Buttigieg’s campaign said it spent the fourth quarter of 2019 hiring its field staff, expanding staff size to more than 500 people and setting up 65 field offices in the early-voting states.
“This quarter, Pete solidified himself as a top tier presidential candidate, not by tapping into the fundraising list or bank account of a sitting senator or someone who had run for president before, but by speaking to voters who for too long have been let down by politicians in Washington and are looking for a better path forward,” campaign manager Mike Schmuhl wrote in a memo Wednesday morning.

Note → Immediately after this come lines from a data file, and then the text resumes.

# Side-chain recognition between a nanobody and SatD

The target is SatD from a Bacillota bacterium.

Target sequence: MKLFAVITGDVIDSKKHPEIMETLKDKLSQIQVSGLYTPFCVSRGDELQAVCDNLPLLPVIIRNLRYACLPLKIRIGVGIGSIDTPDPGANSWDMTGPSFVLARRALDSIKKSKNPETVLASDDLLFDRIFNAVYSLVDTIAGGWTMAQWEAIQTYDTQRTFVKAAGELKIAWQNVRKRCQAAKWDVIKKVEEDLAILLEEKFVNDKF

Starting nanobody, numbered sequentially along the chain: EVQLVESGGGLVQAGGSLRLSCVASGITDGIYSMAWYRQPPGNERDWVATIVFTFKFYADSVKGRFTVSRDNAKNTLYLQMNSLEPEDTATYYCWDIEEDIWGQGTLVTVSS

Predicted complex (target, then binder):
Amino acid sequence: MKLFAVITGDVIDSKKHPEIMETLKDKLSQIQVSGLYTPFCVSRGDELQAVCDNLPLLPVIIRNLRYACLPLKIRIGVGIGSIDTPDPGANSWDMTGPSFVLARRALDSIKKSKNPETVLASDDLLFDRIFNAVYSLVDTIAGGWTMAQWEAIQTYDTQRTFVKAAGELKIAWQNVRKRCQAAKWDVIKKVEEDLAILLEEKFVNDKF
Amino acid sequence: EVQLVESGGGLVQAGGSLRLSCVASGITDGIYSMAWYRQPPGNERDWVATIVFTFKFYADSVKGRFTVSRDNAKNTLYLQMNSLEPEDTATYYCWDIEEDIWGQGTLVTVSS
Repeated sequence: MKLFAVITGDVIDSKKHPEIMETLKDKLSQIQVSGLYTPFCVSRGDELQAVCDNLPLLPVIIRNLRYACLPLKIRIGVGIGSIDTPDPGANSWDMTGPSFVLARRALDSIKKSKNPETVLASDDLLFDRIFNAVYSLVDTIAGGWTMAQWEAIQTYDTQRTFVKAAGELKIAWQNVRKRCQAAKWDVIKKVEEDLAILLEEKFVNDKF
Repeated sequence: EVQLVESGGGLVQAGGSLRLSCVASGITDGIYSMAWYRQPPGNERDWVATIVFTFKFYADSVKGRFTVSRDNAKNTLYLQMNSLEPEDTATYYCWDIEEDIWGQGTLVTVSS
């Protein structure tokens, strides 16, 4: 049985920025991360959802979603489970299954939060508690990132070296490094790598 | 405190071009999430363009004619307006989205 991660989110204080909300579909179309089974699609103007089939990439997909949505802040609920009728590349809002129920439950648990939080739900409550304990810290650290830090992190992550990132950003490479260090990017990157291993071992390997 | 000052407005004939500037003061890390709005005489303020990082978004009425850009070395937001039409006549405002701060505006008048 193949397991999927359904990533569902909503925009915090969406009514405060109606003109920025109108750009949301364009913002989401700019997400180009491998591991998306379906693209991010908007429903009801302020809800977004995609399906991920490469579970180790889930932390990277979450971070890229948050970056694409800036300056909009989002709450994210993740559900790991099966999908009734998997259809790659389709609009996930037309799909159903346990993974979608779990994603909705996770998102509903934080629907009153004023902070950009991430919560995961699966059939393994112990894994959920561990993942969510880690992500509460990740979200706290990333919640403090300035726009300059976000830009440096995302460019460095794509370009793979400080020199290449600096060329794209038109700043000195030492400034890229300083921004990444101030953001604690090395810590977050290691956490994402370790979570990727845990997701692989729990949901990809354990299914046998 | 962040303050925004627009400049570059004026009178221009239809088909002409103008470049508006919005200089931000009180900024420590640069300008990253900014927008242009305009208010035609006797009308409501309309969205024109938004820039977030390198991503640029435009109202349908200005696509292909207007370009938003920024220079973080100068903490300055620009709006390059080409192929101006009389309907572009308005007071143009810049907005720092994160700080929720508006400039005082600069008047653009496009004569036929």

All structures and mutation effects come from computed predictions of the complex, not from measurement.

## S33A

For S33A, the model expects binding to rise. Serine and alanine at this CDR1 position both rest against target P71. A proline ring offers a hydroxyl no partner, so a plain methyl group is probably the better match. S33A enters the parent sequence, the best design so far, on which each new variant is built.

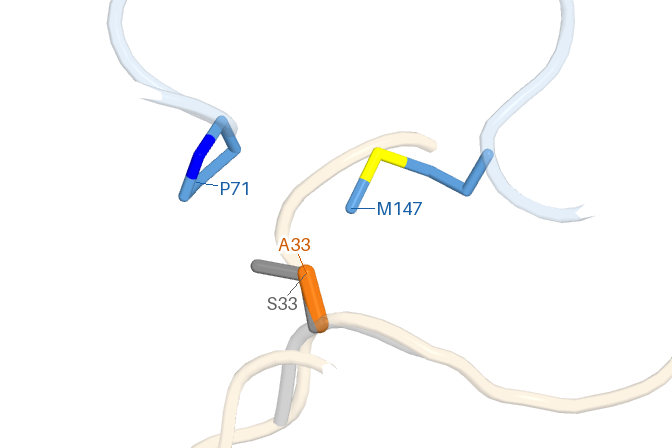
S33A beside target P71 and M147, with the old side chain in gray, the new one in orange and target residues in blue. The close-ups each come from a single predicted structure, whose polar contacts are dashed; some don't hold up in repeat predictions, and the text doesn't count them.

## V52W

These impressive numbers come at the end of a quarter in which Buttigieg has finally seemed to see the same success in the polls that he was seeing in fundraising. While the now-former Mayor of South Bend, Indiana raised $7 million in the first quarter of the year, an impressive $24.8 million in the second quarter, and $19.1 million in the third quarter, he remained stuck in the middle of the pack in most state and national polling behind candidates such as former Vice-President Biden and Senators Elizabeth Warren and Bernie Sander in polling itself. Now, with just about a month to go until voting starts in the early states, he finds himself surging at what could be just the right time to turn him into a serious contender heading into Super Tuesday.
Here’s a sample of where Buttigieg stands based on polling released prior to the holidays:
- In the RealClearPolitics national average, for example, Buttigieg stands at an average of 8.3%, measurably higher than where he was for the better part of the year.

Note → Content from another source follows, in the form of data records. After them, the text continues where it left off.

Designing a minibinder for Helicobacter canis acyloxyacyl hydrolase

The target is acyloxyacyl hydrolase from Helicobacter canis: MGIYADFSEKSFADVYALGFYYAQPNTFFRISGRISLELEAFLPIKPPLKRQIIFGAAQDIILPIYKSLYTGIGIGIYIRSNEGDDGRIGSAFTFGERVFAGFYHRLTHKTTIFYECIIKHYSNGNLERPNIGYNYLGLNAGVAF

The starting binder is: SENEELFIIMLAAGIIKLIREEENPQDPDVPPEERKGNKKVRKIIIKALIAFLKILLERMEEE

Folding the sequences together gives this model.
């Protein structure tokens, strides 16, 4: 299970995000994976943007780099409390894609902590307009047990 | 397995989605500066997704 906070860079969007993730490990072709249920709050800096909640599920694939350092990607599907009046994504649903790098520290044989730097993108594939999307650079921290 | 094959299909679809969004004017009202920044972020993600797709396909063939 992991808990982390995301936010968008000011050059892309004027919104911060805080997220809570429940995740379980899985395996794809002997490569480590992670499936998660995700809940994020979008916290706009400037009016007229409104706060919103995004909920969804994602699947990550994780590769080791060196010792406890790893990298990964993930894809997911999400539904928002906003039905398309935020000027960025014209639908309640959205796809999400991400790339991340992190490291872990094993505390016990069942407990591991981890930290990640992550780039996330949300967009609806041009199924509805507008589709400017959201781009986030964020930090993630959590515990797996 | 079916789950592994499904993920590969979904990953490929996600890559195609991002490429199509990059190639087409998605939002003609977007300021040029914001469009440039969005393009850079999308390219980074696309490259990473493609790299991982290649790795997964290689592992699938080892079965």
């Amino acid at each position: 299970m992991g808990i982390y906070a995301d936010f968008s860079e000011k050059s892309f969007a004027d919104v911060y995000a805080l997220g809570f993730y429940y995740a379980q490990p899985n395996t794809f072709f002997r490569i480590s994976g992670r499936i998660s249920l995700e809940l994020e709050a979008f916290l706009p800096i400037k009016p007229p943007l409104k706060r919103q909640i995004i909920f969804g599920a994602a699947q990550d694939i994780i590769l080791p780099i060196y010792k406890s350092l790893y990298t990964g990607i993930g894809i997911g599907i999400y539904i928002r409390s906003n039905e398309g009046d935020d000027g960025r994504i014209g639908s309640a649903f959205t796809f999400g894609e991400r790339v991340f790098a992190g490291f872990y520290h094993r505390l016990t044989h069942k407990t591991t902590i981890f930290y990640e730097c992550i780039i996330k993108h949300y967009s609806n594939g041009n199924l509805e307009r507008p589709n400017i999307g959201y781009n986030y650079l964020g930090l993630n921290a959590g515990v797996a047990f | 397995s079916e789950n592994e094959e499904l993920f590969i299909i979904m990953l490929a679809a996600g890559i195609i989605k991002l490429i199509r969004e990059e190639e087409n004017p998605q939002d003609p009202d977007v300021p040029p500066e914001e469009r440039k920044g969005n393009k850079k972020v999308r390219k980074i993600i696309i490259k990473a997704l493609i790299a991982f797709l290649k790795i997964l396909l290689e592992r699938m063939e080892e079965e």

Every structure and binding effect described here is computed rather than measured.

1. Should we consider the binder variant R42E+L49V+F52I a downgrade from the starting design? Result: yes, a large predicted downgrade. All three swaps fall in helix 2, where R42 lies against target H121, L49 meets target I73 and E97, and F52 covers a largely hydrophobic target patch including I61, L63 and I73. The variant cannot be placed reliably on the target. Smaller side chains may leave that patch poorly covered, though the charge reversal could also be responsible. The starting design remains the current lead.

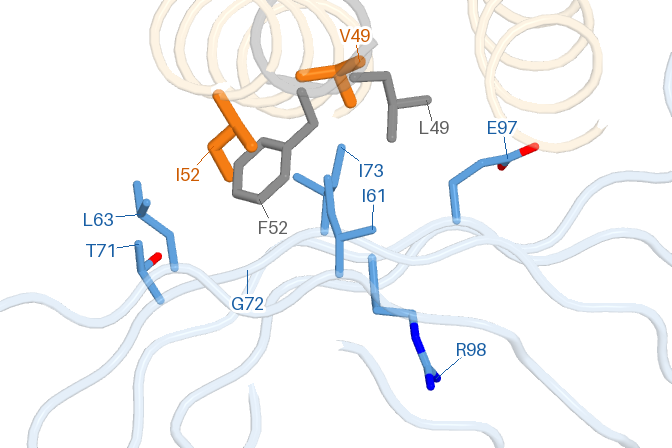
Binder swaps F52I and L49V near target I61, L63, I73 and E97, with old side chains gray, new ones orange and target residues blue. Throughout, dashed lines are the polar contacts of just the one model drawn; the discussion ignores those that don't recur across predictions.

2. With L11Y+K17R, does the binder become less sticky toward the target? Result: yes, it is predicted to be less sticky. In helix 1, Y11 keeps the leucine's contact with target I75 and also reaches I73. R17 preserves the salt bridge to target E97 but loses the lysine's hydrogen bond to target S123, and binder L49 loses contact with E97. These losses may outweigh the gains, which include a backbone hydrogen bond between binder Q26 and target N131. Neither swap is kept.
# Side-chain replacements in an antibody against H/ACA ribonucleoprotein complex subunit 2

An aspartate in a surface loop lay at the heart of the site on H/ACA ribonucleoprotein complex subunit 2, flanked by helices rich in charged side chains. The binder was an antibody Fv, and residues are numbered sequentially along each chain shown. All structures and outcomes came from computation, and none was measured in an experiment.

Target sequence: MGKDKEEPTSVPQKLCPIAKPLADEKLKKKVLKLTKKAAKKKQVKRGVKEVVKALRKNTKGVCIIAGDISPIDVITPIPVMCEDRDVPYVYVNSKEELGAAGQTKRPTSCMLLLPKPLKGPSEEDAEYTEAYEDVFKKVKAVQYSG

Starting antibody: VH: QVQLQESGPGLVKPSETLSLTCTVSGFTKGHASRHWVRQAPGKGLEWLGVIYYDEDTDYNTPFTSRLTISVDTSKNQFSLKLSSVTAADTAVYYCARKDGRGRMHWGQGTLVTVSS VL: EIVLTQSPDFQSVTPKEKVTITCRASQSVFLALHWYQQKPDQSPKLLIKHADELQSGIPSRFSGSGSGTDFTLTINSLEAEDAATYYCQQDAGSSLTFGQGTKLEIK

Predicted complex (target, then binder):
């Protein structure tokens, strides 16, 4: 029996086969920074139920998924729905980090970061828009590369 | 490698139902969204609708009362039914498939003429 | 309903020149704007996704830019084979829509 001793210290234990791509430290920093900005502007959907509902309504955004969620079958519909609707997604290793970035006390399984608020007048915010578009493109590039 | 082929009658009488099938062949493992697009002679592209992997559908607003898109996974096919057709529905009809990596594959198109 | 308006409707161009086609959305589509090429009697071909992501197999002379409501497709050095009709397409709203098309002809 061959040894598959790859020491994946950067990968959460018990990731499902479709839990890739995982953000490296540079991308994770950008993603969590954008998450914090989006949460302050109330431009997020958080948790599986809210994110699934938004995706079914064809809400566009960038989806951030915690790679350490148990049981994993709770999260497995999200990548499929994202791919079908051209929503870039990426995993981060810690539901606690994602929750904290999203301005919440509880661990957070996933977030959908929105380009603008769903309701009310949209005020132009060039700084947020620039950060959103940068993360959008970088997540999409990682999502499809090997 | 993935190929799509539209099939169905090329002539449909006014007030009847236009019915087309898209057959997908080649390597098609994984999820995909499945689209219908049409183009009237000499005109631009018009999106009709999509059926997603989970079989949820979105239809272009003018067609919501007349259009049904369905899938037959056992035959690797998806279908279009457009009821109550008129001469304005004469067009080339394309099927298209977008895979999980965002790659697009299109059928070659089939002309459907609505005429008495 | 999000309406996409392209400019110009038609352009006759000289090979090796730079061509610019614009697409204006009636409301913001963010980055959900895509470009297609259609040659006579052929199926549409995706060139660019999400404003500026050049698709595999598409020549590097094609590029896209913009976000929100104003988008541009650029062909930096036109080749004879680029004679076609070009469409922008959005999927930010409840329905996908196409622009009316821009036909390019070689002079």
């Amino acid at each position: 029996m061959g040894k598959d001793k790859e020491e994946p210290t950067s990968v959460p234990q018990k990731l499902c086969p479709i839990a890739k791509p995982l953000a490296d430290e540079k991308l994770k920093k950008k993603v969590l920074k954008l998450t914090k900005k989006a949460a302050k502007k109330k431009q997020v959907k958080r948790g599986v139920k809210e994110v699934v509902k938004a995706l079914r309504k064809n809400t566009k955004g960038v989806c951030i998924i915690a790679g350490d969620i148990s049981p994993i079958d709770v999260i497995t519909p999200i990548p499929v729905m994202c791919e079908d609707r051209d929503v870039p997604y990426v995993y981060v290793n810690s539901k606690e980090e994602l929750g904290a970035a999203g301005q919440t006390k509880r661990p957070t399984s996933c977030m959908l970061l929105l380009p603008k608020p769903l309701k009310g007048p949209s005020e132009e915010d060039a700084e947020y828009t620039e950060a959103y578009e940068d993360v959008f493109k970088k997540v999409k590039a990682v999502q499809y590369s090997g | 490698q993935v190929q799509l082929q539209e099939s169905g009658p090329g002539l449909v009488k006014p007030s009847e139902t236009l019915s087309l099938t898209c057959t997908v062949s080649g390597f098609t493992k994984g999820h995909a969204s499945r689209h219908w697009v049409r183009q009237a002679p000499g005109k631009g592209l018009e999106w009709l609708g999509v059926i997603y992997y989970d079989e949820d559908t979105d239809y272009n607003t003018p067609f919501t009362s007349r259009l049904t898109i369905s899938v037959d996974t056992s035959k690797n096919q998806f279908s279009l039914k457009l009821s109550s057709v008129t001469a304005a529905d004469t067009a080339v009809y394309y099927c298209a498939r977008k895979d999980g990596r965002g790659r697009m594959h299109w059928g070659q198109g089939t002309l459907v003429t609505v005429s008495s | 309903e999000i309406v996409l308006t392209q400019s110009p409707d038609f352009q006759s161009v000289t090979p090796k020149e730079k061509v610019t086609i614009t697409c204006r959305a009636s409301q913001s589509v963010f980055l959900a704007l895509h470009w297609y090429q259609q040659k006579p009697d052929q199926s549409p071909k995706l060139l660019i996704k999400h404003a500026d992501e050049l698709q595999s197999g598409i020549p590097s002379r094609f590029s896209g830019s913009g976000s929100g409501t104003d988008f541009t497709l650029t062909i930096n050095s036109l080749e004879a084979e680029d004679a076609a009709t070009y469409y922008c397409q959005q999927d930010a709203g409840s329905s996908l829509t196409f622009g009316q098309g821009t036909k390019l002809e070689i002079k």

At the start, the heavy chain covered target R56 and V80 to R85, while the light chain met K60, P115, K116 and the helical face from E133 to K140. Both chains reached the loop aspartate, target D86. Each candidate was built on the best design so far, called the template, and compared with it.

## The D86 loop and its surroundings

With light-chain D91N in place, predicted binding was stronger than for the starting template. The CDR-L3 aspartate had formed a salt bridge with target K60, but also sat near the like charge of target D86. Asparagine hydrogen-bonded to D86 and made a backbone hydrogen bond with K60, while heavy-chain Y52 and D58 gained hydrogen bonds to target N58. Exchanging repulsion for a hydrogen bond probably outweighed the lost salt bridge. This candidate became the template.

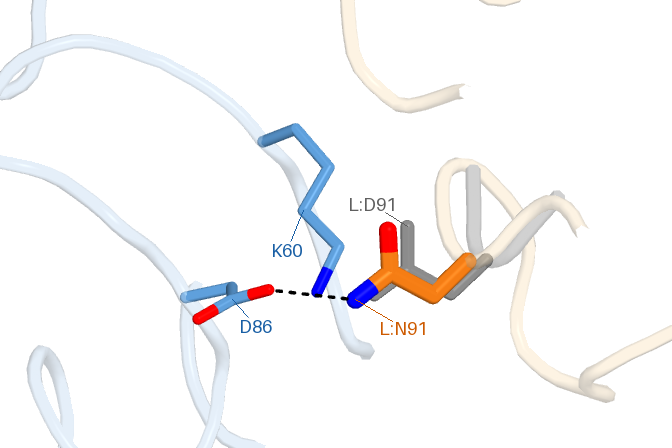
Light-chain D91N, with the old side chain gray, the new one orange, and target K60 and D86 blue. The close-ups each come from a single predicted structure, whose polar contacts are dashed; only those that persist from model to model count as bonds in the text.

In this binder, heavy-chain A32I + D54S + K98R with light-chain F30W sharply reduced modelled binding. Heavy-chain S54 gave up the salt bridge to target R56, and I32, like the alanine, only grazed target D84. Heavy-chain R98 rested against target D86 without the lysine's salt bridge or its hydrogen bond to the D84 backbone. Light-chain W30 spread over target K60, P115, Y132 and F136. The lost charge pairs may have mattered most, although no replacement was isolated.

- In Iowa, where the caucuses are just 32 days away, Buttigieg has surged significantly to the point where he now stands in first place with an average of 22.0%, followed by Bernie Sanders at 20%, Joe Biden at 18.8%, Elizabeth Warren at 18.8%, Minnesota Senator Amy Klobuchar at 6.3%, and all other candidates under 3%.

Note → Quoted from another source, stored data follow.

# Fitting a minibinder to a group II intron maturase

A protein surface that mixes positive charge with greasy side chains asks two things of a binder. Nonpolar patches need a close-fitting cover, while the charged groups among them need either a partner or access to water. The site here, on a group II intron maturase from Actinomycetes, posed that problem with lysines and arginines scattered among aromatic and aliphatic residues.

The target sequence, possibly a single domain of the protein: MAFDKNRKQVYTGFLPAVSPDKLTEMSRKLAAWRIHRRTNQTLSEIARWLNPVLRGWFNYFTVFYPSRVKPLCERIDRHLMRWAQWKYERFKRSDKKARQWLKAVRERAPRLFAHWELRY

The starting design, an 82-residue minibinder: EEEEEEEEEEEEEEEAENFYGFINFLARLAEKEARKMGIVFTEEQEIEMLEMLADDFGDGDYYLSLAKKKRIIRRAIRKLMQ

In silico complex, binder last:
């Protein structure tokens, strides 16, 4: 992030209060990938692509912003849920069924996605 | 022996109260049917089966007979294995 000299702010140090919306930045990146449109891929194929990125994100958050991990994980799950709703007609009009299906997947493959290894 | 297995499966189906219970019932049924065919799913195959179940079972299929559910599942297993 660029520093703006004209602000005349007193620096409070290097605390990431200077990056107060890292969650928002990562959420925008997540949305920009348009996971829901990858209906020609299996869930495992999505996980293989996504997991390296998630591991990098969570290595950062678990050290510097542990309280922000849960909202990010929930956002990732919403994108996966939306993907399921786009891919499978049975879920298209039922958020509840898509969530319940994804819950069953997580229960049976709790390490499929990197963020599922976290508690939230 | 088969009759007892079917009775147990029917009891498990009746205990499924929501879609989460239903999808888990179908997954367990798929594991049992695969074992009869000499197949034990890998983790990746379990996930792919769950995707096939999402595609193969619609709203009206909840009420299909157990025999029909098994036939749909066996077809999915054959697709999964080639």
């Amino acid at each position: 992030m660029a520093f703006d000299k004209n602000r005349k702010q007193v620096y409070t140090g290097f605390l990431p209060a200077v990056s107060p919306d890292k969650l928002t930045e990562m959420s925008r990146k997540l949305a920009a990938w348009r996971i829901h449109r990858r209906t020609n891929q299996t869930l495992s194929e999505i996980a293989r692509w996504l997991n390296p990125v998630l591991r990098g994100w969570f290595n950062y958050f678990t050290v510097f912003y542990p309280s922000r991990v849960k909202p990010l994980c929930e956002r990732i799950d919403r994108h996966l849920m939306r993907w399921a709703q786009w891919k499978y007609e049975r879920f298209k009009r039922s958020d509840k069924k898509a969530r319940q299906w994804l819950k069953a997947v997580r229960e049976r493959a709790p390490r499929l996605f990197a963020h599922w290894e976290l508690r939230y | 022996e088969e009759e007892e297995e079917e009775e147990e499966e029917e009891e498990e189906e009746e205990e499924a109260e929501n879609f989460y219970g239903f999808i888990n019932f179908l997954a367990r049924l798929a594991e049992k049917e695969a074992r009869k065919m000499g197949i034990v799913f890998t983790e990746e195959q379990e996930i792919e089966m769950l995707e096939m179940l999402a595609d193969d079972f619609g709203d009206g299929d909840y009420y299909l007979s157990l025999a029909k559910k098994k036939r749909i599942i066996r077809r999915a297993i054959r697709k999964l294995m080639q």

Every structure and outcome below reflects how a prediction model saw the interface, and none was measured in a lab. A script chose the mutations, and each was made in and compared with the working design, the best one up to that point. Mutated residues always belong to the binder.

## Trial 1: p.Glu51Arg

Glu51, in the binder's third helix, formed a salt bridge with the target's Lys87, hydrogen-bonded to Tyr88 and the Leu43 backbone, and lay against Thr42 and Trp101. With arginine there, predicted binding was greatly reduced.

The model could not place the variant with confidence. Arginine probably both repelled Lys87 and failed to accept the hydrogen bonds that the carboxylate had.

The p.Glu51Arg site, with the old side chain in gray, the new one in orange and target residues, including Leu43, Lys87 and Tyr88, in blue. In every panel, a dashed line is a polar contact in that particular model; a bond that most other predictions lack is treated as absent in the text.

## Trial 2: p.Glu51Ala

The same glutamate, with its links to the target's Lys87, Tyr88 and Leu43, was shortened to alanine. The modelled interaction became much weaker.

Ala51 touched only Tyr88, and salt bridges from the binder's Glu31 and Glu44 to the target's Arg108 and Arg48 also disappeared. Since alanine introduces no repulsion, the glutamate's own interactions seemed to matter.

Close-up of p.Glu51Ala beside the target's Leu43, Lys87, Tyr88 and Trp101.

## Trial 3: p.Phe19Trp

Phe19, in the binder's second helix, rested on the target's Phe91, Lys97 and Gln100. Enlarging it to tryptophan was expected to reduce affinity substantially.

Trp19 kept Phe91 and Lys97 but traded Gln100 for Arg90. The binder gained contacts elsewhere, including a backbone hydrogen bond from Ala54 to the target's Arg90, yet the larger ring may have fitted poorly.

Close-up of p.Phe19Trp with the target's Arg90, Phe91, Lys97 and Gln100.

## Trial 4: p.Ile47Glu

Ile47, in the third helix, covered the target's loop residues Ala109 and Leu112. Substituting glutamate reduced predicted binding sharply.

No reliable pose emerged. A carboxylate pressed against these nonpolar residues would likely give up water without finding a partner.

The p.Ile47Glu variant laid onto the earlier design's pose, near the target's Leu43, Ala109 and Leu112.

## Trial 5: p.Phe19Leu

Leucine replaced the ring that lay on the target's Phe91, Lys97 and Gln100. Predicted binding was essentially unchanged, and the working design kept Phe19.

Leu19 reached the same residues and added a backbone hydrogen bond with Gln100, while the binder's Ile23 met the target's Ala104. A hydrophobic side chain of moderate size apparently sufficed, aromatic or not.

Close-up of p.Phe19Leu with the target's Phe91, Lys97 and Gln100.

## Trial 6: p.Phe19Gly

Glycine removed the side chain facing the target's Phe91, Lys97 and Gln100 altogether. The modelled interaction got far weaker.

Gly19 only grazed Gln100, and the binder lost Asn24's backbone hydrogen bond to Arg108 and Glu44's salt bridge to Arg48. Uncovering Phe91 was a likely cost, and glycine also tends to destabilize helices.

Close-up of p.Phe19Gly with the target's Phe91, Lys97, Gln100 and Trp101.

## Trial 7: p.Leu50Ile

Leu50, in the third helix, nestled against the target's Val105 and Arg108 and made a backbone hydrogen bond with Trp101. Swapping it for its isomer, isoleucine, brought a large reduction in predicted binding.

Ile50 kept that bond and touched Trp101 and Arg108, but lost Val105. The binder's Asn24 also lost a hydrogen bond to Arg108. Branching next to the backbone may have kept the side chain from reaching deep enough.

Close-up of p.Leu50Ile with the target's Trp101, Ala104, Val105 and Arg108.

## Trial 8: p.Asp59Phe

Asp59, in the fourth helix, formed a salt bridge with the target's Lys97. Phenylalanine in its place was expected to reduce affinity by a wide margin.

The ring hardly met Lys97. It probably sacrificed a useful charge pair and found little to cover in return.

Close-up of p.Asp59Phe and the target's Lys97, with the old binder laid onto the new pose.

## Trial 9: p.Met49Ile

- Buttigieg has seen similar success in New Hampshire, where he sits in second place at 17.7% behind Bernie Sanders (19%) and ahead of Joe Biden, who is at 14.3%, and Elizabeth Warren, who stands at 13.3%. After Warren, Congresswoman Tulsi Gabbard stands at 5.7% and Andrew Yang stands at 4.7%. All other candidates are under 3%
- In Nevada, which has not seen polling since November, Buttigieg stands at 7.3% which puts him in fourth place behind Joe Biden (29%), Elizabeth Warren (20%), and Bernie Sanders (19.8%) and ahead of candidates such as Tom Steyer at 3.5%, and Andrew Yang at 3.0%. All other candidates are under 3%.
- Meanwhile, Buttigieg continues to lag in South Carolina, where he stands at 7.7% which puts him in fourth place behind Joe Biden at 35%, Elizabeth Warren at 16.3%, and Bernie Sanders at 15.3% and ahead of Tom Steyer at 4.0% and Cory Booker at 3.0%. All other candidates are under 3.%
With the exception of Nevada, where it’s been nearly two months since a poll was conducted, and South Carolina, where Buttigieg’s inability to connect with minority voter continue to hold him back, he is in an excellent position to become one of the top three or four candidates coming out of February and heading into Super Tuesday. That position could be enhanced significantly if he manages to use potential success in Iowa and New Hampshire to parlay into better performances than the polls are showing in Nevada and South Carolina. Wherever he’s headed, though, it appears that Buttigieg will have more than enough cash to fund a campaign.